## To do
I'd like an exact copy of every line from the start of the entries below through the line containing "Structure prediction before", please.

-- Input material follows --

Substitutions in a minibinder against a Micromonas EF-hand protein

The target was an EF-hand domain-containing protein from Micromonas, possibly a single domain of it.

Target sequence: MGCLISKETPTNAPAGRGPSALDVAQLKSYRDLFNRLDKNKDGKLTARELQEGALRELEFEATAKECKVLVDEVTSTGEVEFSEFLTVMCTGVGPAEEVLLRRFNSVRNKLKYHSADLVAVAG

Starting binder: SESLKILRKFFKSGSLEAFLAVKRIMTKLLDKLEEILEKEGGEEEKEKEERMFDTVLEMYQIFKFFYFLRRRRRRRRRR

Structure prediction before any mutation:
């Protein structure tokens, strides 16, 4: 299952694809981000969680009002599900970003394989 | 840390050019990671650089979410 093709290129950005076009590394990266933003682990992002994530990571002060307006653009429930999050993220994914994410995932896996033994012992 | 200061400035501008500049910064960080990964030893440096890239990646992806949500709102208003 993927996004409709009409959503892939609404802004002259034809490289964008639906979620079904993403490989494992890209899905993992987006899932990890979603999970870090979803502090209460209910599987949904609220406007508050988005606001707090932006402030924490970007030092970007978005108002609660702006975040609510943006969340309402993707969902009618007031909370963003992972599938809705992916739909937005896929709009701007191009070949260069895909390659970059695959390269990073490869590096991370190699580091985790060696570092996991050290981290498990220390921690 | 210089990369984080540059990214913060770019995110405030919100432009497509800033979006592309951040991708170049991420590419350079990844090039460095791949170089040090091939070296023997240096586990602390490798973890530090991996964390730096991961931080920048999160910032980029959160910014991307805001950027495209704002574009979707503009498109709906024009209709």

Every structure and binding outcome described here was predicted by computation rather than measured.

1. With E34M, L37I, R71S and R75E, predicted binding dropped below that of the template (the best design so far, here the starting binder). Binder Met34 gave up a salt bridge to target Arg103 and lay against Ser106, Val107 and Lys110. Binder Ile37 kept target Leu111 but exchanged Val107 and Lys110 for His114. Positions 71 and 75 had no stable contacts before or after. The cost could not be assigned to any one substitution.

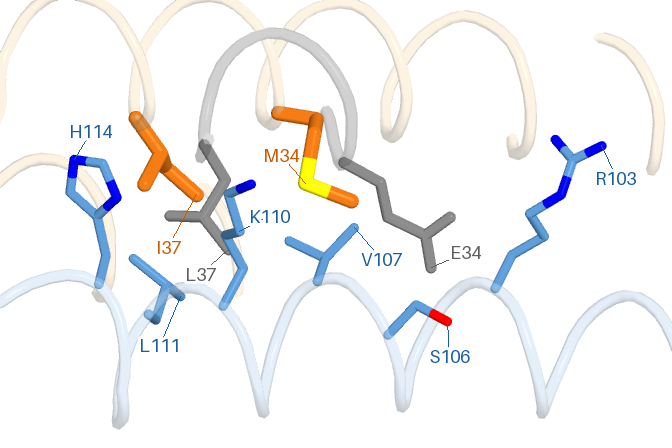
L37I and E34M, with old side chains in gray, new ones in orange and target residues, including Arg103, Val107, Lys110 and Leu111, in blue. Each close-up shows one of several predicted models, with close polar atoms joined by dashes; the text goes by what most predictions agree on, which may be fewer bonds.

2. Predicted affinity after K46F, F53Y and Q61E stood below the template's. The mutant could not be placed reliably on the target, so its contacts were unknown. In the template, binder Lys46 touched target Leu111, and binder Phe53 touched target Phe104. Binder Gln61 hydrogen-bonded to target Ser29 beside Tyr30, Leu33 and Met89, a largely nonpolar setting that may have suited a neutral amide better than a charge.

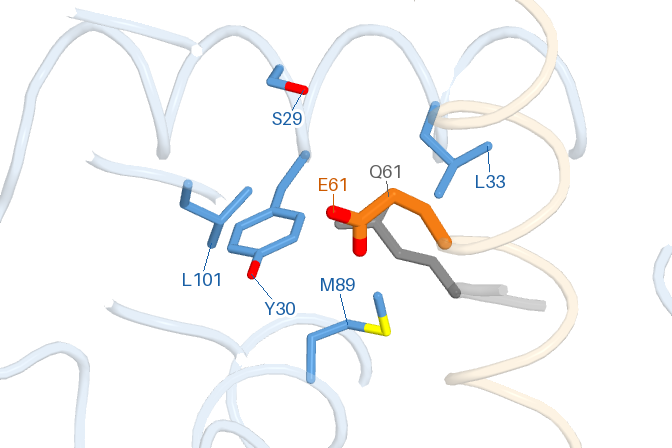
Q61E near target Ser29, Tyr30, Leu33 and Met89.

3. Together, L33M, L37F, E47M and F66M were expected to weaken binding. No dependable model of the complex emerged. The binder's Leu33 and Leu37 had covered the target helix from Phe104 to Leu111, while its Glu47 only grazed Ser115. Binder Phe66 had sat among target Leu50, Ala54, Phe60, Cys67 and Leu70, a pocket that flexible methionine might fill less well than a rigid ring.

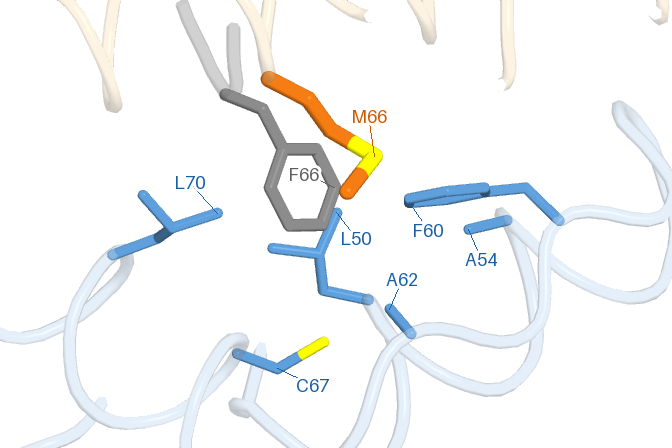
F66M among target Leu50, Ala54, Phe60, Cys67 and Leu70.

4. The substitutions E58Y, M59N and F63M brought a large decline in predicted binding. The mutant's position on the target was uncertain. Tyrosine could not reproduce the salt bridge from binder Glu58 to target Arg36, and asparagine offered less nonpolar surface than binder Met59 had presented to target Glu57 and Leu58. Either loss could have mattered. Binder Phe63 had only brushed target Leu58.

-- Input material concluded --

## Exercise result
Substitutions in a minibinder against a Micromonas EF-hand protein

The target was an EF-hand domain-containing protein from Micromonas, possibly a single domain of it.

Target sequence: MGCLISKETPTNAPAGRGPSALDVAQLKSYRDLFNRLDKNKDGKLTARELQEGALRELEFEATAKECKVLVDEVTSTGEVEFSEFLTVMCTGVGPAEEVLLRRFNSVRNKLKYHSADLVAVAG

Starting binder: SESLKILRKFFKSGSLEAFLAVKRIMTKLLDKLEEILEKEGGEEEKEKEERMFDTVLEMYQIFKFFYFLRRRRRRRRRR

Structure prediction before any mutation:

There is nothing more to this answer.